Are there any important specifications of PLLs I would have to consider in order to have the best possible results? I know that I have to pick the right input bandwith

Kind regards and thanks in advance
elch21

Hi,

Why do you think you need GHz?
According Nyquist every sampling frequency above 160MHz is suitable for 80MHz.

And I assume in your application you may even use undersampling.

Klaus

elch21 said:

Hi,

I am currently building a heterodyne laser interferometer in a Mach-Zehnder configuration. The output of my photodiodes give a phase (frequency) modulated signal with a carrier frequency of 80 MHz.

Click to expand...

Depending on the application at the output of the interferometer you will get a signal which amplitude is proportional to the length difference of the arms (fringes). Describe your application more precisely.

Thanks a lot for your replies!

filip.amator said:

Depending on the application at the output of the interferometer you will get a signal which amplitude is proportional to the length difference of the arms (fringes). Describe your application more precisely.

Click to expand...

I use exactly the setup shown here: https://en.wikipedia.org/wiki/Laser_Doppler_vibrometer

My application is measuring vibrations and displacements of different reflecting surfaces.

So in my opinion, the signal should not be amplitude modulated but only frequency modulated proportional to the velocity of the reflecting sample.

KlausST said:

Hi,

Why do you think you need GHz?
According Nyquist every sampling frequency above 160MHz is suitable for 80MHz.

And I assume in your application you may even use undersampling.

Klaus

Click to expand...

Are you sure this holds for frequency modulated signals as well?
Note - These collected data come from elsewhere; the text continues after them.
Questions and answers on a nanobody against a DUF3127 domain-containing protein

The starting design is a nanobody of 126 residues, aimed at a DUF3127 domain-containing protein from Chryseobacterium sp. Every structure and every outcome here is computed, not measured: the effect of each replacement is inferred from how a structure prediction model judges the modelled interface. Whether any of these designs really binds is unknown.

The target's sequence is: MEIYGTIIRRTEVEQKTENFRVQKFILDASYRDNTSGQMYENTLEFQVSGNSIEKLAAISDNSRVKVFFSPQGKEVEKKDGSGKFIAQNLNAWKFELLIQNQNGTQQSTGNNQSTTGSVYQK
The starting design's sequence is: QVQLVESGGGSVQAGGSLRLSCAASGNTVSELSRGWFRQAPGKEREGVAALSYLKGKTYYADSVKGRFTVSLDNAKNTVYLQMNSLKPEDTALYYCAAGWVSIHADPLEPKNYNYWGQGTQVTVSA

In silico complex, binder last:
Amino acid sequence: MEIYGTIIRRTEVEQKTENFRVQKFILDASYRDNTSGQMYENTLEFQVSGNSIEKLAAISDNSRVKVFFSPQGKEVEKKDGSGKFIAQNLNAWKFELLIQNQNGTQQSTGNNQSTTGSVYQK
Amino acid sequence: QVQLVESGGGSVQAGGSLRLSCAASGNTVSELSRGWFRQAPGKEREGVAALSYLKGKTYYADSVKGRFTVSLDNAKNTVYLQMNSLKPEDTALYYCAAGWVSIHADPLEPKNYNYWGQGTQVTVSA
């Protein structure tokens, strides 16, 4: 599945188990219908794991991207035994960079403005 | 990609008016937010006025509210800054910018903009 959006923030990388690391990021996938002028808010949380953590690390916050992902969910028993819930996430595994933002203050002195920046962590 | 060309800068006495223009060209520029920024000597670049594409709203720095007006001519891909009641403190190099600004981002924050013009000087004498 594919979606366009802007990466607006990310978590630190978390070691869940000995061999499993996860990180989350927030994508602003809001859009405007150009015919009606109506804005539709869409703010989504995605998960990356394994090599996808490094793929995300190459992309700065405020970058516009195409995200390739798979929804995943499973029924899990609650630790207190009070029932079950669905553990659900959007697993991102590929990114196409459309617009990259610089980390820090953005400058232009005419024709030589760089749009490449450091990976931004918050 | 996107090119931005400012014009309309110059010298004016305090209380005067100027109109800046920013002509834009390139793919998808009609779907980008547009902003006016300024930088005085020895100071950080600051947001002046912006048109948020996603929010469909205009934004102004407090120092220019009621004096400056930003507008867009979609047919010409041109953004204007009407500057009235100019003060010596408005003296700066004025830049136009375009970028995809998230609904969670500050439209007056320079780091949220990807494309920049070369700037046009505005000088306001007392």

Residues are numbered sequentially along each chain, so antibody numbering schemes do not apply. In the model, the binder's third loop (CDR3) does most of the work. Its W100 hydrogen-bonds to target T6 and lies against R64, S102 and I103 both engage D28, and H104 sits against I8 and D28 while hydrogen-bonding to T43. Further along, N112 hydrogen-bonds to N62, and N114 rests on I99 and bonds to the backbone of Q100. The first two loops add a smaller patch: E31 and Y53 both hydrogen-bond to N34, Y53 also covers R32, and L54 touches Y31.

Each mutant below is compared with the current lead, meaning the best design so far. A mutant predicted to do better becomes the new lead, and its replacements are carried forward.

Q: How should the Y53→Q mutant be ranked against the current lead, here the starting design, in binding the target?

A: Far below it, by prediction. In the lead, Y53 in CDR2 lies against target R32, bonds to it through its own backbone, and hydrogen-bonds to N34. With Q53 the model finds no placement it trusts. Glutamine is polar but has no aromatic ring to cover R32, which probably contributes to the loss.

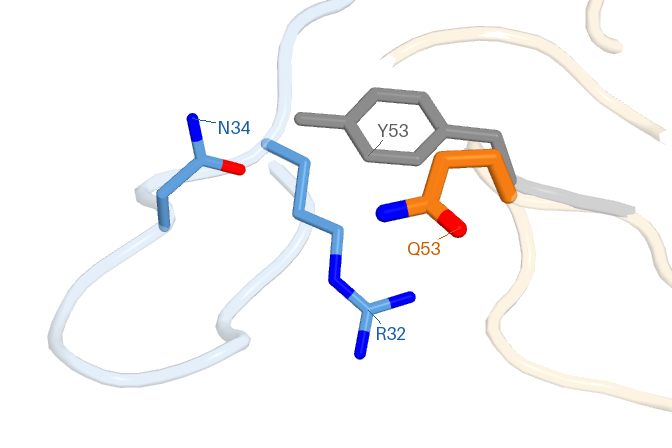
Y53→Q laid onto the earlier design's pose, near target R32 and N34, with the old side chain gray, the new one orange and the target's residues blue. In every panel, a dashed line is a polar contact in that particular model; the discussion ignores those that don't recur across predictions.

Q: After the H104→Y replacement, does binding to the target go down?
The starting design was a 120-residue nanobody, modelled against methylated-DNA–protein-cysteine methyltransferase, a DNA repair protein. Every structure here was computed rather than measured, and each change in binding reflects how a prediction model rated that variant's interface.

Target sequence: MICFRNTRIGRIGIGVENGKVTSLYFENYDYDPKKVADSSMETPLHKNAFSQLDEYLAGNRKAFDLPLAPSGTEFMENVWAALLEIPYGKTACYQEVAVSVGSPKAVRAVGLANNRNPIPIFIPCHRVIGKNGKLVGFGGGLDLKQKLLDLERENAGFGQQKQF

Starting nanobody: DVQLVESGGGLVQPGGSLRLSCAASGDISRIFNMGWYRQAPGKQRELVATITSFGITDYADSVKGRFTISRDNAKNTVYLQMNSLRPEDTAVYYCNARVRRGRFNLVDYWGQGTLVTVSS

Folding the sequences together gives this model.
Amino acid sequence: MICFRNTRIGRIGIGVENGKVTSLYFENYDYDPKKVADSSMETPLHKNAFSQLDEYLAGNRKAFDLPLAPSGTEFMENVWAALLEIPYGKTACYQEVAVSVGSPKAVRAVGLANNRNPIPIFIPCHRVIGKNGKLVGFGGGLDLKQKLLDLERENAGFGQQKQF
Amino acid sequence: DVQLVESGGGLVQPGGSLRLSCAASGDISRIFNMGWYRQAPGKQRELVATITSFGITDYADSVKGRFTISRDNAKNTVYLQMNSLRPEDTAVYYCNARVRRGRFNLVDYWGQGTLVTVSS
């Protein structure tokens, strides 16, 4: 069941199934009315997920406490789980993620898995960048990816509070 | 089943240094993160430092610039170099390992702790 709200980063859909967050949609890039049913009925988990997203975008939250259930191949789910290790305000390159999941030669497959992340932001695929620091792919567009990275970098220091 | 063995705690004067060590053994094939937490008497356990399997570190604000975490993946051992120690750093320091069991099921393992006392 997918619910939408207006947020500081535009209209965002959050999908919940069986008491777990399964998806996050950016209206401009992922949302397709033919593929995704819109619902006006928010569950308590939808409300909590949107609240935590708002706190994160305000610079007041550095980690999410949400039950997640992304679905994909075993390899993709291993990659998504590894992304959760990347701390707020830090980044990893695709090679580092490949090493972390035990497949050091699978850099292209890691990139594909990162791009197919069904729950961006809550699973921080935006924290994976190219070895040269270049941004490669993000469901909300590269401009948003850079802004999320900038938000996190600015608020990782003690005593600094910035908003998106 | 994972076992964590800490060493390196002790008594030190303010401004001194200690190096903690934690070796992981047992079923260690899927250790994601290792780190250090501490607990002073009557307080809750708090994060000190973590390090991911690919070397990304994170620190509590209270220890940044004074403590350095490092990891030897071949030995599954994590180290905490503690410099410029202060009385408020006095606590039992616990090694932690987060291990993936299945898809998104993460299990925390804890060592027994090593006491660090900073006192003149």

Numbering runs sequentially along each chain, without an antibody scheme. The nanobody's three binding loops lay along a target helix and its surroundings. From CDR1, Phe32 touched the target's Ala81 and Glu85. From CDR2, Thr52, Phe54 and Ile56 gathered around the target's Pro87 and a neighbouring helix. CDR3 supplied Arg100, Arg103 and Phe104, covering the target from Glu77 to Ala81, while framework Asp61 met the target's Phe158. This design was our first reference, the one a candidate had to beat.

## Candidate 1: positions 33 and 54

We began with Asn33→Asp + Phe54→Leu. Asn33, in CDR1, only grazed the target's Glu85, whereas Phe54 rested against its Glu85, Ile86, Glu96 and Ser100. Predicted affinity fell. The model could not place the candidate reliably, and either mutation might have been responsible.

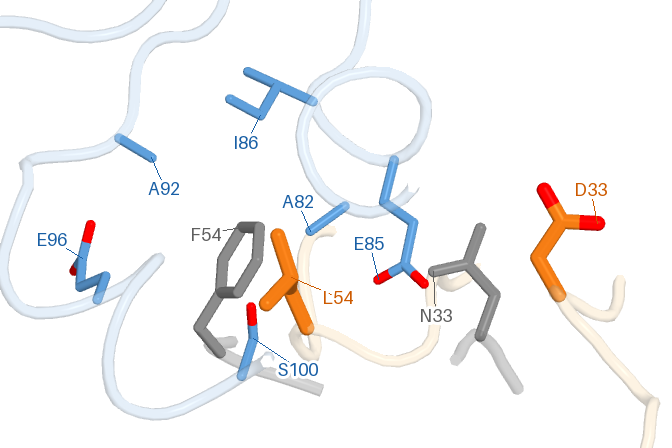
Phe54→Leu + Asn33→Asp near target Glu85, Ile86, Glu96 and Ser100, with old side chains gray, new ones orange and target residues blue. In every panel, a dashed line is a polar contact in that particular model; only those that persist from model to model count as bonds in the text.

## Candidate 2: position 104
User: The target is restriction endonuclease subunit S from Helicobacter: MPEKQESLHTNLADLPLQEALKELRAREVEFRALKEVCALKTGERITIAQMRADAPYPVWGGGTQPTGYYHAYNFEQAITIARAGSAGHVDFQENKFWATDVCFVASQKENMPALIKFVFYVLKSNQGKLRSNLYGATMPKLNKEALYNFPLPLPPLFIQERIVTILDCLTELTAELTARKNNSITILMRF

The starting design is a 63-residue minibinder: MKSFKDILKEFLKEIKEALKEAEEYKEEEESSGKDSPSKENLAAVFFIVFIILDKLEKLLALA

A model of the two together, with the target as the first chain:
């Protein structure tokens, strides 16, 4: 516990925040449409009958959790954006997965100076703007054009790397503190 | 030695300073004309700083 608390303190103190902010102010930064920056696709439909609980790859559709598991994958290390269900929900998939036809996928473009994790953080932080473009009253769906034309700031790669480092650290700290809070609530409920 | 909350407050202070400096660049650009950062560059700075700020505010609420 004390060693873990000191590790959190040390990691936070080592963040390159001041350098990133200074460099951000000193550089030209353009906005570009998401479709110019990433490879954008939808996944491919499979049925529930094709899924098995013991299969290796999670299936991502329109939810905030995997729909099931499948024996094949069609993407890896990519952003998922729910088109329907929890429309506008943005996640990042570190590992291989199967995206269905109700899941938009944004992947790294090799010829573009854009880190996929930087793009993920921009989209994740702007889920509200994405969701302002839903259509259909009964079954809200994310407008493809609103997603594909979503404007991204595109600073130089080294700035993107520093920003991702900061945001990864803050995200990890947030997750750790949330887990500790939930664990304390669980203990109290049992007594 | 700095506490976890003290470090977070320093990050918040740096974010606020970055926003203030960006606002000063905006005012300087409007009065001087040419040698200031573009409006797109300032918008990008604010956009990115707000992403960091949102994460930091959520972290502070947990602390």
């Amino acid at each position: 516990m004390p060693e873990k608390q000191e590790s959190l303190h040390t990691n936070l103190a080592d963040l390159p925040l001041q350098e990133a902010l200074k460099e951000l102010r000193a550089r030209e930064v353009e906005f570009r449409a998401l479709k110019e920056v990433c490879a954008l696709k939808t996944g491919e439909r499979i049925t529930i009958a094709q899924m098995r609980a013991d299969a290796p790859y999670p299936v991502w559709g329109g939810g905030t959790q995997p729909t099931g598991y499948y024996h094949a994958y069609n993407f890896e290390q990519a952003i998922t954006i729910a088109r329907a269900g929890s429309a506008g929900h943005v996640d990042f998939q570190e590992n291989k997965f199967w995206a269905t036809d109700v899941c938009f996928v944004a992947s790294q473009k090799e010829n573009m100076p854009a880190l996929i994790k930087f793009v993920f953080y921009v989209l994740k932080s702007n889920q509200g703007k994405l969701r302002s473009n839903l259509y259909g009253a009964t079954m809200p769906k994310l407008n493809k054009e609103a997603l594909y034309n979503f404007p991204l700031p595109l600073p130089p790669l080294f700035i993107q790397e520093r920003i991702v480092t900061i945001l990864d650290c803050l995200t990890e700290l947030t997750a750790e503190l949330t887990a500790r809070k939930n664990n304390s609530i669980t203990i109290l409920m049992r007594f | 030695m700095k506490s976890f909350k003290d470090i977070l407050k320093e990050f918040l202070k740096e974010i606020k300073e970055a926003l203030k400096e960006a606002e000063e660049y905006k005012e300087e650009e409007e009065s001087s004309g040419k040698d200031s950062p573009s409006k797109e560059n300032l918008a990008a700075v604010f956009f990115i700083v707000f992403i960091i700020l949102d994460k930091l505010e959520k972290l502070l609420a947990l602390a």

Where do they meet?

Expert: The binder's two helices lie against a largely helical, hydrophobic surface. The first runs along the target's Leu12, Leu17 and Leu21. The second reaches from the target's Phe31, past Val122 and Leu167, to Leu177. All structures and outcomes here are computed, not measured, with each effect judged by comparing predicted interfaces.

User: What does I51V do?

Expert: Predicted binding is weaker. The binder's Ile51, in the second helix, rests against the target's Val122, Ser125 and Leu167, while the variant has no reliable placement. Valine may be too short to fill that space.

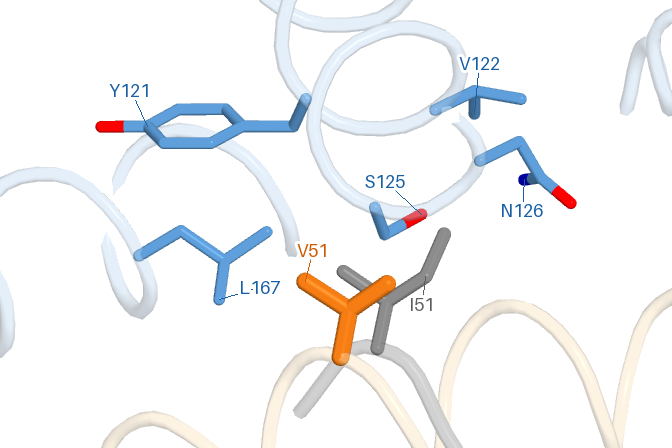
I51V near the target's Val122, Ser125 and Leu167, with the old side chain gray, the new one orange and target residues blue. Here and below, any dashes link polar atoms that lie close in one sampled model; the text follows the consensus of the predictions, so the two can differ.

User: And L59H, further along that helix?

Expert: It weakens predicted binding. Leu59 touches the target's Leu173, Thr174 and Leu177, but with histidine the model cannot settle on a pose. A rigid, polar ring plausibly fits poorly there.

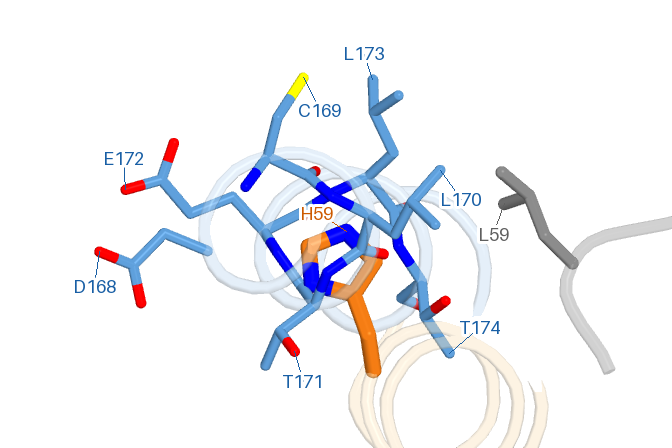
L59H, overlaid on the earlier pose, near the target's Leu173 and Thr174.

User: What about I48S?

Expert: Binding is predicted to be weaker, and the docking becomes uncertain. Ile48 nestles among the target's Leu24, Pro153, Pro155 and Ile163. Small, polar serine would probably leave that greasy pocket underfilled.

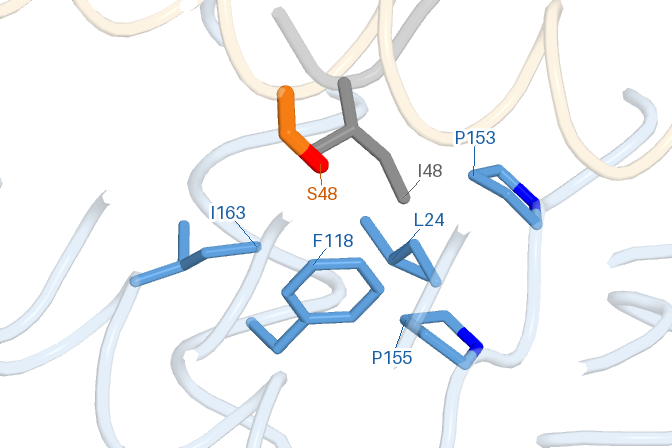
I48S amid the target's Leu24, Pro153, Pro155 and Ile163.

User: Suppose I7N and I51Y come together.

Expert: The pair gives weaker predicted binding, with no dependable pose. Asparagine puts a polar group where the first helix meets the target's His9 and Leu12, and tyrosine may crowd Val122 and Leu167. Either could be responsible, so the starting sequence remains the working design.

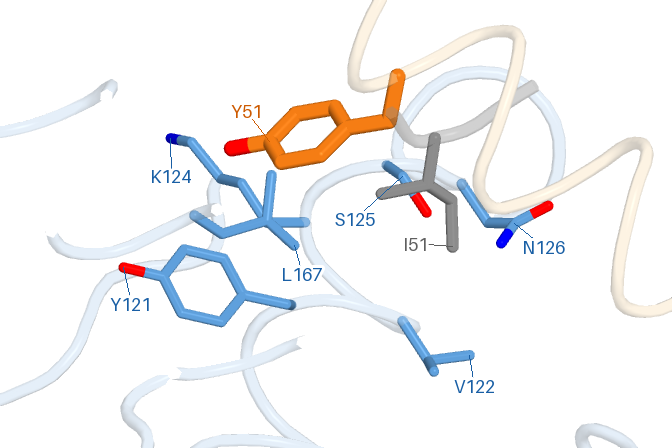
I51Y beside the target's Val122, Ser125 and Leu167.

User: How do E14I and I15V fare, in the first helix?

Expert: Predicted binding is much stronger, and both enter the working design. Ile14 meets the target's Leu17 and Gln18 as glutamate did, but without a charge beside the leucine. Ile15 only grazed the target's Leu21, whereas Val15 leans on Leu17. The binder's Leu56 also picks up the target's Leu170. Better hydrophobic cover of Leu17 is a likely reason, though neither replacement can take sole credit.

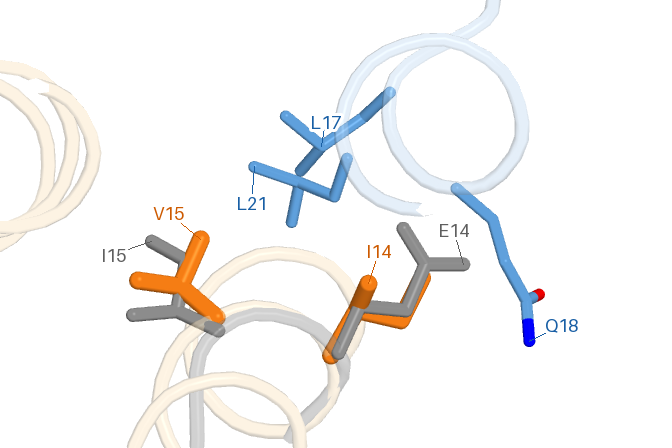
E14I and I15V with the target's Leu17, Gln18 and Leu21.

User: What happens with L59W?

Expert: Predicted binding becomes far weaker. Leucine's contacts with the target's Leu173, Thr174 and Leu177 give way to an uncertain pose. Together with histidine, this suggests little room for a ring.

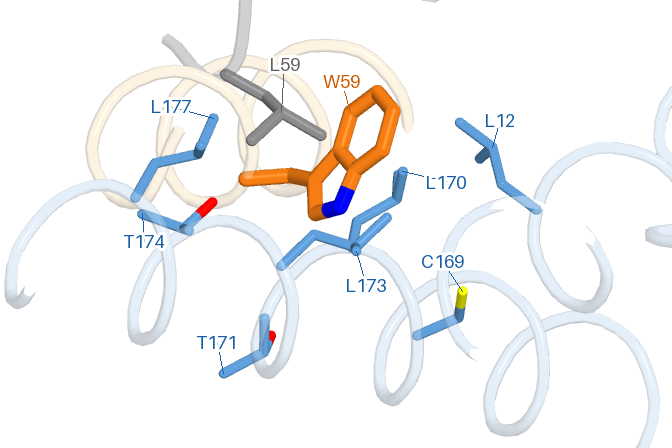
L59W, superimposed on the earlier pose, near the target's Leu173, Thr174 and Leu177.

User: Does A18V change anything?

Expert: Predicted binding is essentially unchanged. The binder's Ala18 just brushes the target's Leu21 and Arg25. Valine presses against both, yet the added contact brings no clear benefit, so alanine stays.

I am aware of Nyquist, but I would have thought that I need a higher sampling rate in order to keep track of small frequency variations... I have to admit that I am not shure at this point, would be great if my thoughts were wrong :grin:

You can put into RF double balanced mixer two signals: Fb which drives AOM/Bragg cell (LO port) and signal from photodiode (RF port) - as a result you will get at IF port signal proportional to displacement of your object (after filtering it).
Your photodiode will give you a beatnote signal between two laser beams: unshifted laser beam taken by the first beam splitter and laser beam with shifted frequency and with extra phase shift coming from vibrating object.

Do the math with frequencies at the diagram, you will get Fd at the and.

Great idea, thank you! This makes in general a lot of sense, I just wonder then why people in most cases bother to use PLLs...
Maybe there are problems regarding the phase information if you are just mixing it like this?

Ordinary double balanced mixer has got linear range of +/- Pi/2, it means that the output from the mixer/phase detector will wrap if your vibrations are bigger that 1/4 of the wavelength of the laser.
To be honest a mixer in that particular configuration is almost one third of the PLL. You don't have to use PLL, a simple frequency to voltage converter (AD650) will also do the job.